The slope formula is a foundational concept in coordinate geometry used to determine the steepness of a line and its direction. The formula for the slope (\(m\) ) between two points \((x_1, y_1)\) and \((x_2, y_2)\) is given by:\[ m = \frac{y_2 - y_1}{x_2 - x_1} \]This formula calculates the rate at which \(y\) values change as \(x\) values change. A positive slope indicates a line rising from left to right, while a negative slope indicates a line falling from left to right. A slope of zero means the line is horizontal, and an undefined slope (division by zero) implies a vertical line.

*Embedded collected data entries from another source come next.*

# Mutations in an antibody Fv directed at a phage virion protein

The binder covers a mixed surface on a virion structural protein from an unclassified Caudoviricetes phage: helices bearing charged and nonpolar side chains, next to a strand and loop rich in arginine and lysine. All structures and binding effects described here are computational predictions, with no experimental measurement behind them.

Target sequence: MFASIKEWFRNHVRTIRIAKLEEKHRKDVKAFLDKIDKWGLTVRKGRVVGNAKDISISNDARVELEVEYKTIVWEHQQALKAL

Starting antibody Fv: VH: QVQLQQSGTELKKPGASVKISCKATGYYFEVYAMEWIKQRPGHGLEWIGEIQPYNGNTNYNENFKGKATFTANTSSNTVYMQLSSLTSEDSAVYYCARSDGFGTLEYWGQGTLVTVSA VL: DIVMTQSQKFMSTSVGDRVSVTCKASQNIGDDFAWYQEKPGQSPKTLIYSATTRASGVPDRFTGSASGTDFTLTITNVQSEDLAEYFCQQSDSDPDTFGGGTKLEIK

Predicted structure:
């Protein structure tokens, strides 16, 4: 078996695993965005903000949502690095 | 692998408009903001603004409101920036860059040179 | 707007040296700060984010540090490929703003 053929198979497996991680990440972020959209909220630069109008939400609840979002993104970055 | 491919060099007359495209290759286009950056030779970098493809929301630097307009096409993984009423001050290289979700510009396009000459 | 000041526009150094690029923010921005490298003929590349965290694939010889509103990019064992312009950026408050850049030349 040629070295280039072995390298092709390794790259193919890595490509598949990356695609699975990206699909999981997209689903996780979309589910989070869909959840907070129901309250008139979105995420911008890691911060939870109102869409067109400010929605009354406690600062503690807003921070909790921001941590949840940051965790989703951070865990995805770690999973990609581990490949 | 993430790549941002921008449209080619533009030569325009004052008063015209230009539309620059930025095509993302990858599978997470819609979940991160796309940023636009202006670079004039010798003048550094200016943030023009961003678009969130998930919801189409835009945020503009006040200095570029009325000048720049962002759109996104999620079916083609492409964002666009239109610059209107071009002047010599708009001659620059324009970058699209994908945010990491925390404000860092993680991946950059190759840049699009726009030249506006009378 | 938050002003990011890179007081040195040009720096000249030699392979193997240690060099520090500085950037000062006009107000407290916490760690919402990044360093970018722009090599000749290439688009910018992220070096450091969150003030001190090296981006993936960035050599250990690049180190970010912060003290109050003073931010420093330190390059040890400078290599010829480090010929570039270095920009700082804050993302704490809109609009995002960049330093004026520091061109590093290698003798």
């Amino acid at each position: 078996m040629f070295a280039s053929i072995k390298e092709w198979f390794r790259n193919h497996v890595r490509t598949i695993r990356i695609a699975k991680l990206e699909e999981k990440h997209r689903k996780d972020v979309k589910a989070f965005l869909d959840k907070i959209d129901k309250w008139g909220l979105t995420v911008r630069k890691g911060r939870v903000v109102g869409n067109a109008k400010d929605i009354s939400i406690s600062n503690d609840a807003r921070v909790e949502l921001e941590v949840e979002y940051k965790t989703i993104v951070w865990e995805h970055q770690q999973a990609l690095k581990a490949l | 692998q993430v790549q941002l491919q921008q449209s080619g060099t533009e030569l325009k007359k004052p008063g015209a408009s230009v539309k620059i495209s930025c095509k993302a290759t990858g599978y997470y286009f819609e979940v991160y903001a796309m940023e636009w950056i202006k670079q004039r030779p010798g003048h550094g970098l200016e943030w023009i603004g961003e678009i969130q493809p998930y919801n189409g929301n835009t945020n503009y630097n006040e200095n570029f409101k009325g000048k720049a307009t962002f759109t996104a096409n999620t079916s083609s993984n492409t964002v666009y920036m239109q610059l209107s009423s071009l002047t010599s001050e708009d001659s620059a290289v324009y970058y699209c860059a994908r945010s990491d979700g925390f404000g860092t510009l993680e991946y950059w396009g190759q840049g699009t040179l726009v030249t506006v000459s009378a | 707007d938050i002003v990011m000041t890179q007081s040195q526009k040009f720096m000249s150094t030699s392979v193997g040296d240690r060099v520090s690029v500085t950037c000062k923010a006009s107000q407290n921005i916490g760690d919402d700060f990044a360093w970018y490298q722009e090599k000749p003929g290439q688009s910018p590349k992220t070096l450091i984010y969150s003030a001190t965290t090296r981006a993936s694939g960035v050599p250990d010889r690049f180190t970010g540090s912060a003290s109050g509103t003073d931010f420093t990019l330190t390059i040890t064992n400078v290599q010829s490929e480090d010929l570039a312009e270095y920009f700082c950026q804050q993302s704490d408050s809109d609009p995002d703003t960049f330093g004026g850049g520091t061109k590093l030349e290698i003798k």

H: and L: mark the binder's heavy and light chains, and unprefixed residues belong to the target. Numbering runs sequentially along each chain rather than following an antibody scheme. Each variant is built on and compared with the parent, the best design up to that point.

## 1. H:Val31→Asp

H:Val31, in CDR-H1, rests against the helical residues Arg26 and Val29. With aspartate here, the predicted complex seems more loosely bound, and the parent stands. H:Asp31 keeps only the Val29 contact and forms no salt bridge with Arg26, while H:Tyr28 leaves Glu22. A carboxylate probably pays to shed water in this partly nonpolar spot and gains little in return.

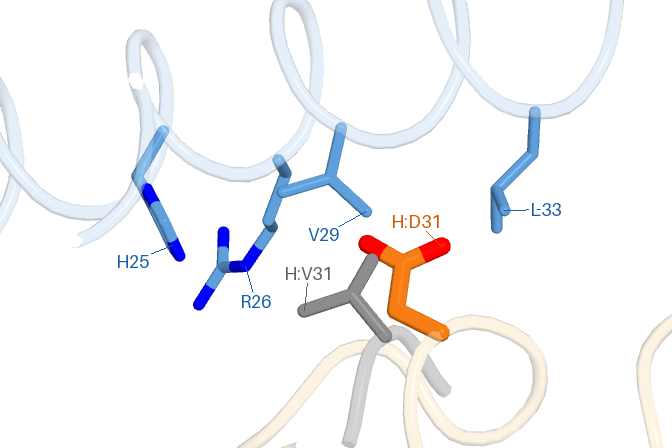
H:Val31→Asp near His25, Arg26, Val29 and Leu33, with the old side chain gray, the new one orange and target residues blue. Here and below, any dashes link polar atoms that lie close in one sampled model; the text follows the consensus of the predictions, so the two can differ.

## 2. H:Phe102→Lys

In the exercise with points \((-2, y)\) and \((4, -4)\), the slope is given as \(\frac{1}{3}\). This means for every unit increase in \(x\), \(y\) increases by a third of a unit, indicating a gentle uphill slope.

Coordinate geometry, also known as analytic geometry, is the study of geometry using a coordinate system. In this framework, points on a plane are defined using pairs of numbers. These are usually denoted as \((x, y)\). The \(x\) coordinate represents the horizontal position, and the \(y\) coordinate represents the vertical position.

When analyzing lines in coordinate geometry, key features include slopes, intercepts, and distances. For the exercise, we are interested in finding a particular \(y\) value that will make the slope between two points match a given value. This is done using the slope formula, which connects algebra with geometry by translating spatial changes into numerical terms. By understanding coordinate geometry, we can better visualize how these elements interact on a Cartesian plane.

Algebraic manipulation is a critical skill used to solve equations and find unknown values. In the exercise, we use algebraic manipulation to solve for \(y\) in the slope equation. We start with substituting known values into the slope formula:\[ \frac{1}{3} = \frac{-4-y}{6} \]The next step involves isolating \(y\). We do this by first eliminating the fraction, multiplying both sides by 6, which gives:\[ 2 = -4 - y \].

Next, we solve for \(y\) by adding 4 to both sides, resulting in\[ y = -6 \]. This demonstrates a key algebraic technique: unraveling equations through addition, subtraction, multiplication, and division. These operations help to isolate the variable we are solving for, simplifying the equation step by step. Mastering such techniques makes it easier to work with more complex algebraic expressions in algebra and beyond.